Work request:
Set the pictures aside and write down, exactly as they appear, the lines from the one containing "## 3. Lys44Glu" through the end of the material.

The data:
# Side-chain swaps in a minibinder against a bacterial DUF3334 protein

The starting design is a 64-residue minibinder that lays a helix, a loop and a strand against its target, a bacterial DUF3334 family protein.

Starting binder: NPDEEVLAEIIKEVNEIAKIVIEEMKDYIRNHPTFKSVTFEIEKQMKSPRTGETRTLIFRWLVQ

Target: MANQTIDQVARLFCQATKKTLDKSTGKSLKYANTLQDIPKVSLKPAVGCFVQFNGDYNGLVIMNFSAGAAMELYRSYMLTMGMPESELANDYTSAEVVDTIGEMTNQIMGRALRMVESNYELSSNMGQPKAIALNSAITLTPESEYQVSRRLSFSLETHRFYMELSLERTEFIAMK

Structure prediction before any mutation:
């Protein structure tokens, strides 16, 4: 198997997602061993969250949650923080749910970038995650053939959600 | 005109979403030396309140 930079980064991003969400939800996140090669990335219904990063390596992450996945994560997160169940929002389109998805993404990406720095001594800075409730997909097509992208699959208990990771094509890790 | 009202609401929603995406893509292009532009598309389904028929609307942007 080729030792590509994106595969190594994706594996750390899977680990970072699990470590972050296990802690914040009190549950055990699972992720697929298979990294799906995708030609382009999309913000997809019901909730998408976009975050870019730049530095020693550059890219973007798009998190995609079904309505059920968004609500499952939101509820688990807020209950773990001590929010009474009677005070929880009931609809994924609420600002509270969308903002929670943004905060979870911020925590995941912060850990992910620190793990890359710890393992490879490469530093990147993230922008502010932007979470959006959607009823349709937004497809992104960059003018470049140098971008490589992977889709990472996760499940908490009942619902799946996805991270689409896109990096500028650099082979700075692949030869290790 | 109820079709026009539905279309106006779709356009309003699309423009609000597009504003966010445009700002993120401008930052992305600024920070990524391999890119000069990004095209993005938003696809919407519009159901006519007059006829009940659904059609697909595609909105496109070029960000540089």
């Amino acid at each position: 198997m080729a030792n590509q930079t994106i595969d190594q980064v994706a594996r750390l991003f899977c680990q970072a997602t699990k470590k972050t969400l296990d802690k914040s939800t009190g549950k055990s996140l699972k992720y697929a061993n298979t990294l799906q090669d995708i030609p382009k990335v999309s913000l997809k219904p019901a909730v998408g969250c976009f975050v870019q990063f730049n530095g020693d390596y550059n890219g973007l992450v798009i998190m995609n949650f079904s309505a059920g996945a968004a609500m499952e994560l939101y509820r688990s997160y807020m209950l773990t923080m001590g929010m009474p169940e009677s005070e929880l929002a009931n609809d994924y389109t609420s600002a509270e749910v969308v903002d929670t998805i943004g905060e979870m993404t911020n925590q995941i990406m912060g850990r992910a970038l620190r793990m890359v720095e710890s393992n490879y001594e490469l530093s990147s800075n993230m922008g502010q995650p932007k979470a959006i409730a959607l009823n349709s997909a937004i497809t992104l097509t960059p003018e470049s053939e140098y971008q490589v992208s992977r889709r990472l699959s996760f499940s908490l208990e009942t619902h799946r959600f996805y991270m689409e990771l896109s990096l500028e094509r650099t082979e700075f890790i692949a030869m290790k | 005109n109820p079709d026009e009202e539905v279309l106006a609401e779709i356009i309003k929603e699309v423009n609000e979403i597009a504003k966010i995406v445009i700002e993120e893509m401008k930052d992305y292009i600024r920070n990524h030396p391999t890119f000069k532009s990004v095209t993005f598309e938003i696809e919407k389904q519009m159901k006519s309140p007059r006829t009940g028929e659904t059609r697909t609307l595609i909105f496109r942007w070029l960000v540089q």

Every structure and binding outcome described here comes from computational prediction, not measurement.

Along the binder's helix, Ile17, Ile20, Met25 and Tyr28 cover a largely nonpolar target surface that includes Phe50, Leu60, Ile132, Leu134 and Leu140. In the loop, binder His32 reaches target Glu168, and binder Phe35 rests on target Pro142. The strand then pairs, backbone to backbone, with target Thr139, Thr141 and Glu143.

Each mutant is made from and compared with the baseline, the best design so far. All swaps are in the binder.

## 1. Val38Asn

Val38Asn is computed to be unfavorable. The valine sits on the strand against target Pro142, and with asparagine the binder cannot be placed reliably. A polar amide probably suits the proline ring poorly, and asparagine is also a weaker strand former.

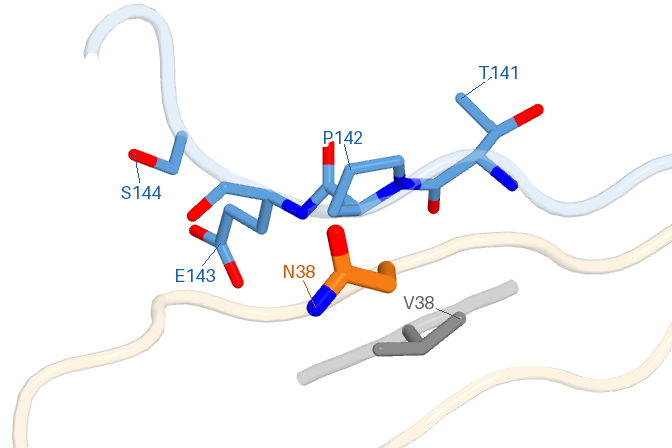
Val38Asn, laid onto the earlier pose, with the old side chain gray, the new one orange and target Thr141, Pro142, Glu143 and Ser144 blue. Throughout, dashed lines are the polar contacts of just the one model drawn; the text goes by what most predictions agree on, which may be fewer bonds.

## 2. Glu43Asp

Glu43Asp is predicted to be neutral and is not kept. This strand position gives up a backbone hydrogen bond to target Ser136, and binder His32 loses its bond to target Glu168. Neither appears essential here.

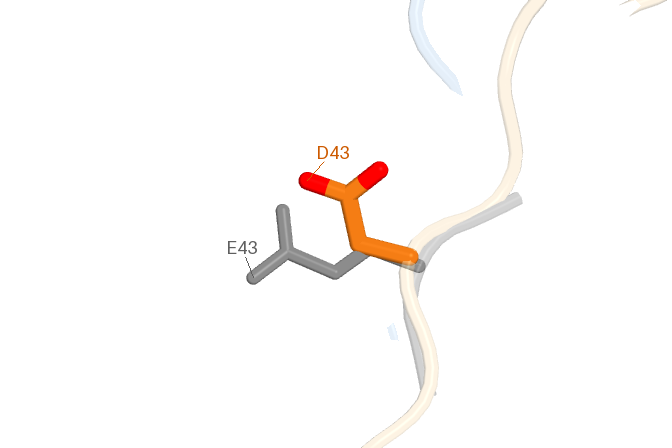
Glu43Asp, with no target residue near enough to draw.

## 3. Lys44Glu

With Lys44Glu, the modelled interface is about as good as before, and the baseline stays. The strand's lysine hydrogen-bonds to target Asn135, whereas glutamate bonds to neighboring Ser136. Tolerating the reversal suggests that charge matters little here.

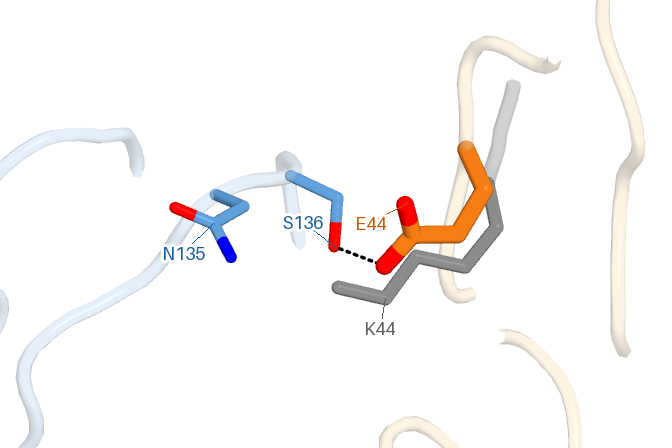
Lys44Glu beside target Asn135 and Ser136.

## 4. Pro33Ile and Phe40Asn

Written response:
## 3. Lys44Glu

With Lys44Glu, the modelled interface is about as good as before, and the baseline stays. The strand's lysine hydrogen-bonds to target Asn135, whereas glutamate bonds to neighboring Ser136. Tolerating the reversal suggests that charge matters little here.

Lys44Glu beside target Asn135 and Ser136.

## 4. Pro33Ile and Phe40Asn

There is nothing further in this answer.